As is well known, when the brain receives a specific action command, a signal sent by the cerebral cortex will pass through the outgoing fiber to the skeletal muscle motor endplate and finally complete the action. Motor planning generation, coordinated control of the action, and the feedback for correction are assisted by the cortex, basal ganglia, cerebellum, and midbrain. Therefore, it is speculated that due to the infarction of the middle cerebral artery in the dominant hemisphere, it is difficult for the motor cortex to send out accurate action task signals in contrast to healthy subjects. The signal and function of the brain areas involved in the regulation of movement are strengthened as compensation to ensure the integrity and accuracy of movement.

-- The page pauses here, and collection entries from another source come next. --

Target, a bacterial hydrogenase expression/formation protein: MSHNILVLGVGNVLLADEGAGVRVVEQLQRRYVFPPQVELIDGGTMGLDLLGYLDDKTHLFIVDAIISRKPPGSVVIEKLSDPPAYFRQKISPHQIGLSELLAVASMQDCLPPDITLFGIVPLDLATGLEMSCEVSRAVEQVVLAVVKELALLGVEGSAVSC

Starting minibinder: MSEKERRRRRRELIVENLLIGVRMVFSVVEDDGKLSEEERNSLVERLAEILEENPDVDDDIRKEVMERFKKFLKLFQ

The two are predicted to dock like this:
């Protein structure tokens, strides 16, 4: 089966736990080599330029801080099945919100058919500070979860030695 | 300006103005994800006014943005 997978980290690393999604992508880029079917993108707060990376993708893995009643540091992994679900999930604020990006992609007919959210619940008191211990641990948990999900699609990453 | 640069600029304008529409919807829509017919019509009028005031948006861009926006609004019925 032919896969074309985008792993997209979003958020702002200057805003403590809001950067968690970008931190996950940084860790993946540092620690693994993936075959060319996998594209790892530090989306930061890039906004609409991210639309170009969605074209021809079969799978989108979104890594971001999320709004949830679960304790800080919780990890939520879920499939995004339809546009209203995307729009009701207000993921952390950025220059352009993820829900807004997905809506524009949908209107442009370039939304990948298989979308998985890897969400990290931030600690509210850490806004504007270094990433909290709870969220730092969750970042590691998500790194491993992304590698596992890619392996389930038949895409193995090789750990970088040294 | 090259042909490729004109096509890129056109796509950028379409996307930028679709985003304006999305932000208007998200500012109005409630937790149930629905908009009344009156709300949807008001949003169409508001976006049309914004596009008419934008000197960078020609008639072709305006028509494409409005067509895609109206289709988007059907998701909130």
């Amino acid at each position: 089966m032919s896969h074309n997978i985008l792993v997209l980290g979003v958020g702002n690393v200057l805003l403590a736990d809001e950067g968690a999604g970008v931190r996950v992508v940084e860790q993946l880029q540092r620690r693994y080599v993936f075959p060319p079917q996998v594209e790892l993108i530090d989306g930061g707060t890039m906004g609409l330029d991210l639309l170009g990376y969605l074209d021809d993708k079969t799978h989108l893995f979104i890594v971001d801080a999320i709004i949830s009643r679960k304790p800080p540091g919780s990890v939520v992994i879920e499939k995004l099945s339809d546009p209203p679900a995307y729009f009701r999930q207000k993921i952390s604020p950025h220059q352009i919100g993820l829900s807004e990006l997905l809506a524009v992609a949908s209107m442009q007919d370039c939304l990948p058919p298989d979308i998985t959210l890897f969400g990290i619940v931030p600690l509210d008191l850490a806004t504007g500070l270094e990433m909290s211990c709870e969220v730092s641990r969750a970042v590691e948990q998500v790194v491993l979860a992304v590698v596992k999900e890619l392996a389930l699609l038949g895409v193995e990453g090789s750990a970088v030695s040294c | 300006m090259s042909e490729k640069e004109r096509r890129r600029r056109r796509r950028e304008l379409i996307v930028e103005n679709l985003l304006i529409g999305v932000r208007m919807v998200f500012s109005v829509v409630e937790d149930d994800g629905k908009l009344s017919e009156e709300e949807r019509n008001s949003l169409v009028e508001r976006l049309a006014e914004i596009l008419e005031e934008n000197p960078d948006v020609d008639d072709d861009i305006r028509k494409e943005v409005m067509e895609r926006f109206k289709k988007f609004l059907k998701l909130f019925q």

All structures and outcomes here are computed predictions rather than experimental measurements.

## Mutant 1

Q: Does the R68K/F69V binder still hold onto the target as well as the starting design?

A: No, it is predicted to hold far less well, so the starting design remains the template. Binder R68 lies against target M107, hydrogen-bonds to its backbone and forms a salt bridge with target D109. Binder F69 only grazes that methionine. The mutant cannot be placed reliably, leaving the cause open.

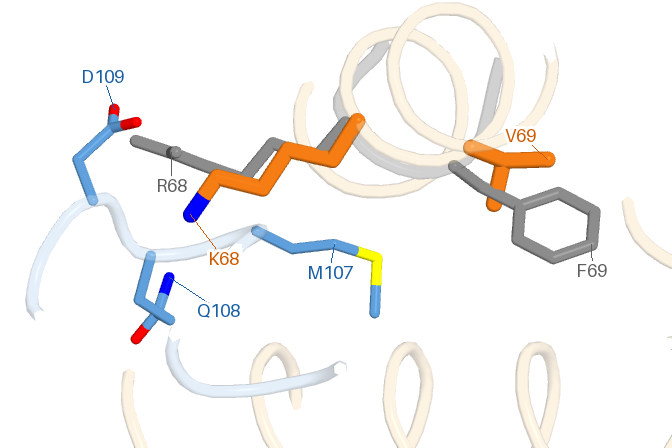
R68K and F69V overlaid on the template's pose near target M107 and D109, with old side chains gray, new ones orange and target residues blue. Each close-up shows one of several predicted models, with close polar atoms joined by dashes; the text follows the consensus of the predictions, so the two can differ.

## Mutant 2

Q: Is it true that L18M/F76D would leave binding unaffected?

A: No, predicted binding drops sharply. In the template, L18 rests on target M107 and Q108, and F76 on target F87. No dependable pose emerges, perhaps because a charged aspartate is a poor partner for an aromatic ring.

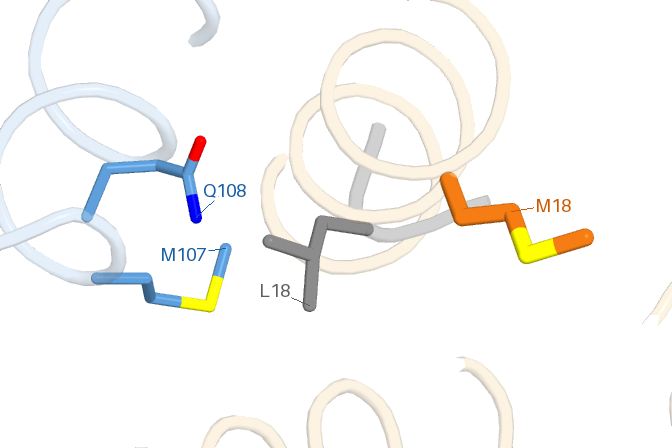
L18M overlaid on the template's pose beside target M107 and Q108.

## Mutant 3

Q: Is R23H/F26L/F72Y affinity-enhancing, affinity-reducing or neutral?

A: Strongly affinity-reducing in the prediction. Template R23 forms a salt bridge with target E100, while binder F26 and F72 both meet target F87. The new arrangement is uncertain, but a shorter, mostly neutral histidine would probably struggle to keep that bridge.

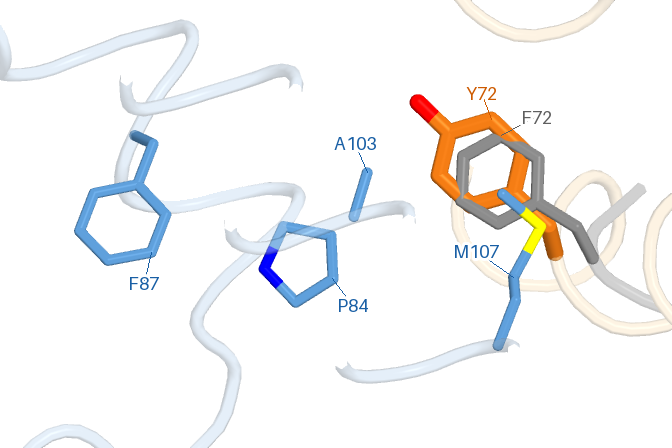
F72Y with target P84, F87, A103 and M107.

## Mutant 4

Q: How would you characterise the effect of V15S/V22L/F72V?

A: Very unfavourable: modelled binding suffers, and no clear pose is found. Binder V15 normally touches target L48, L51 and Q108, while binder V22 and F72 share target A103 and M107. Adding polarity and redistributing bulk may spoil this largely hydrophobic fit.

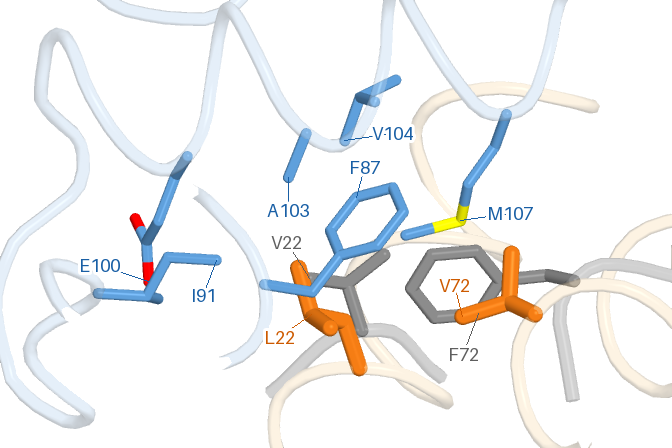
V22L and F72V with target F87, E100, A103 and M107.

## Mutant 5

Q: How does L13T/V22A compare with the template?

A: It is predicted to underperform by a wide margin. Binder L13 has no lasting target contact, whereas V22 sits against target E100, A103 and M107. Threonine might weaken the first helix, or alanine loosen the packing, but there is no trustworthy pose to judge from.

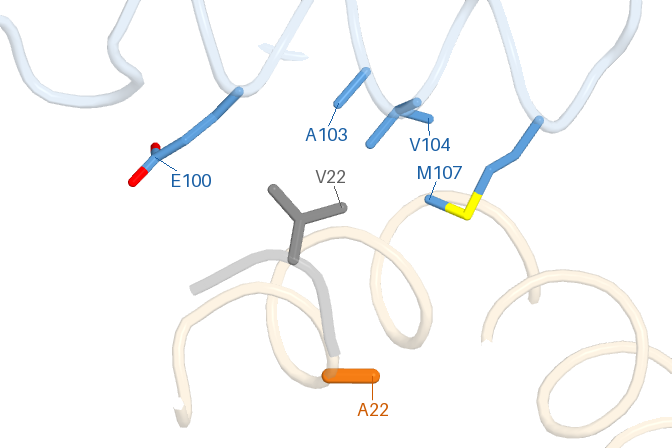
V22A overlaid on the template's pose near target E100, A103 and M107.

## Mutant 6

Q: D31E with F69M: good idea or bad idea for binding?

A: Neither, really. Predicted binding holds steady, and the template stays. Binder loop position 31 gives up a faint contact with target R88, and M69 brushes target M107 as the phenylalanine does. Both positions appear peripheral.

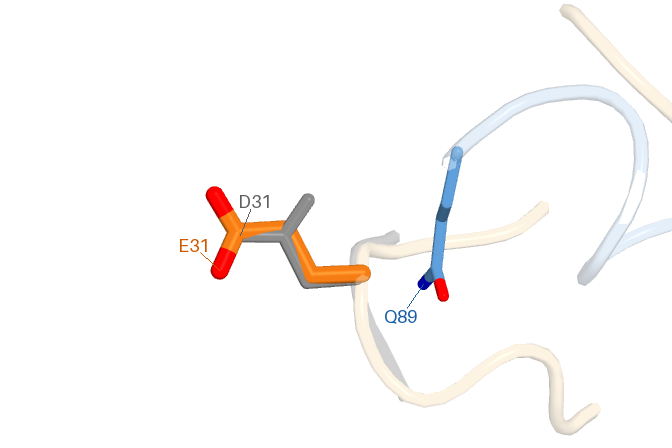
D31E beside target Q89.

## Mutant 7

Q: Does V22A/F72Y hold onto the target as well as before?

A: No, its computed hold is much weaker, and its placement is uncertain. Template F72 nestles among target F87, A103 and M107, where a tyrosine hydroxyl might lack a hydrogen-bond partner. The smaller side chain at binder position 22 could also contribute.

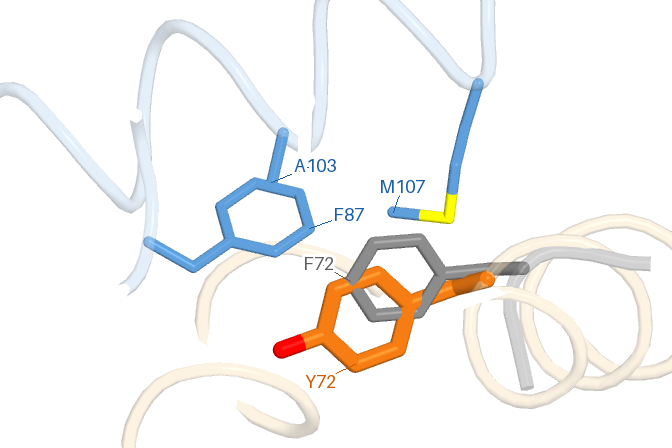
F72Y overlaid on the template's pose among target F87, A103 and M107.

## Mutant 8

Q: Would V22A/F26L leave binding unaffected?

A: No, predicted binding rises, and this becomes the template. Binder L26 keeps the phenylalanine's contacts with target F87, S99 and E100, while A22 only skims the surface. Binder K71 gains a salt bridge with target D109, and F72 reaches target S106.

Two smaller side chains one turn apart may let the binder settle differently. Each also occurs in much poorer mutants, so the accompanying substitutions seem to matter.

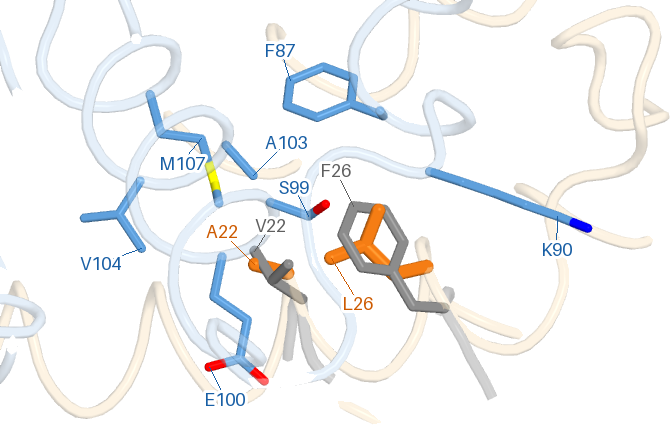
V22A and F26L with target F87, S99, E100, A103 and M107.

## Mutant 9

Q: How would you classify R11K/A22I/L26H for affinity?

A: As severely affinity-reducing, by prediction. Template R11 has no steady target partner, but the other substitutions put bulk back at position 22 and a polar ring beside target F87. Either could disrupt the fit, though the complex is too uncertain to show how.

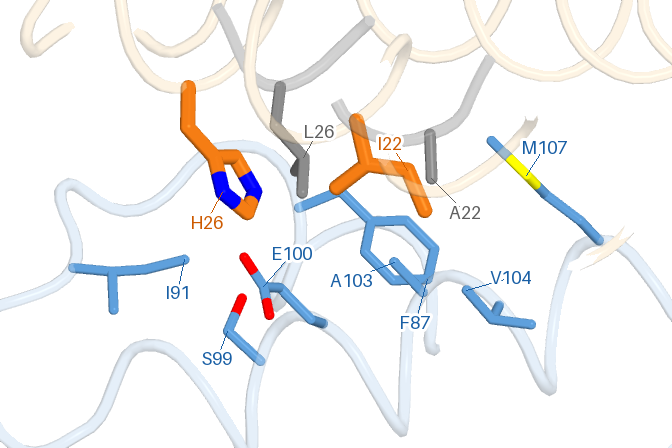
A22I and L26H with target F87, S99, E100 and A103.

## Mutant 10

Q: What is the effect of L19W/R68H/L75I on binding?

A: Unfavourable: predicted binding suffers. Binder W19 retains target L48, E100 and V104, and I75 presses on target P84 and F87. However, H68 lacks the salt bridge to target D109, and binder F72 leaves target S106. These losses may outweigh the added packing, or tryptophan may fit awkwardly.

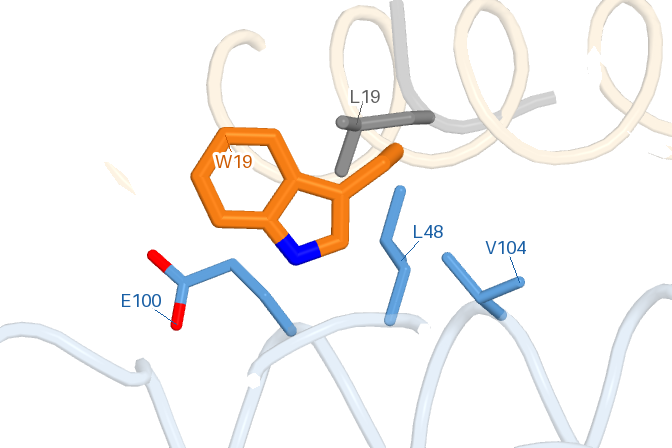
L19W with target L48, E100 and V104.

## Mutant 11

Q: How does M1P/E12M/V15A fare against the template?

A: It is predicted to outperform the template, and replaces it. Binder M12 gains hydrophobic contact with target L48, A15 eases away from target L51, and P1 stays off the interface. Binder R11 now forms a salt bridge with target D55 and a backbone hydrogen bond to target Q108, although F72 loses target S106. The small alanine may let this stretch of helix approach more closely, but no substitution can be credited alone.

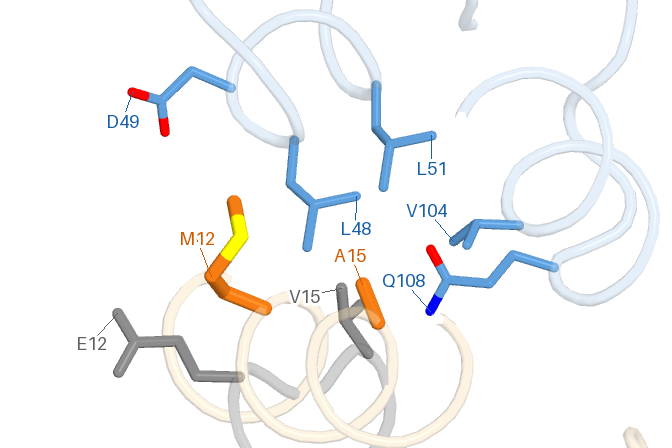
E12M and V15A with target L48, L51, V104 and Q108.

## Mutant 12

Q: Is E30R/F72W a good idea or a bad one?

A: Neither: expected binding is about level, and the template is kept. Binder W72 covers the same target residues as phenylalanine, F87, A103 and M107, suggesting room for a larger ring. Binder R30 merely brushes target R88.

In addition, ReHo values of the right inferior orbital gyrus (including BA47), triangular inferior frontal gyrus (including BA45), postcentral gyrus (mostly BA3), central anterior gyrus (BA4), and supramarginal gyrus decreased. These brain areas are distributed in the blood supply area of the middle cerebral artery. Vincent has shown that there is a high correlation between bilateral hemispheric ipsilateral brain interval neural activity (Vincent et al., 2007). Therefore, after an acute stroke in the dominant hemisphere, the connection between the homologous brain regions of the non-dominant hemisphere and the peripheral brain regions weakens. Among these brain regions, BA45 is responsible for performing semantic tasks and text production (Jacot-Descombes et al., 2012), BA47 is related to grammar processing of language (Levitin and Menon, 2003), the precentral gyrus (BA4) can control behavior and movement (Levitin and Menon, 2003; Jacot-Descombes et al., 2012; Itabashi et al., 2016) the postcentral gyrus (BA3) manages somatosensory, and the upper marginal gyrus (BA40) is relevant with fine movement (Hämäläinen et al., 2002). ALFF and ReHo values of some brain areas were not reduced in the dominant hemisphere, which may be related to the ischemic stroke classification (TOAST) and the compensation mechanism of cerebral collateral circulation (Liebeskind, 2003).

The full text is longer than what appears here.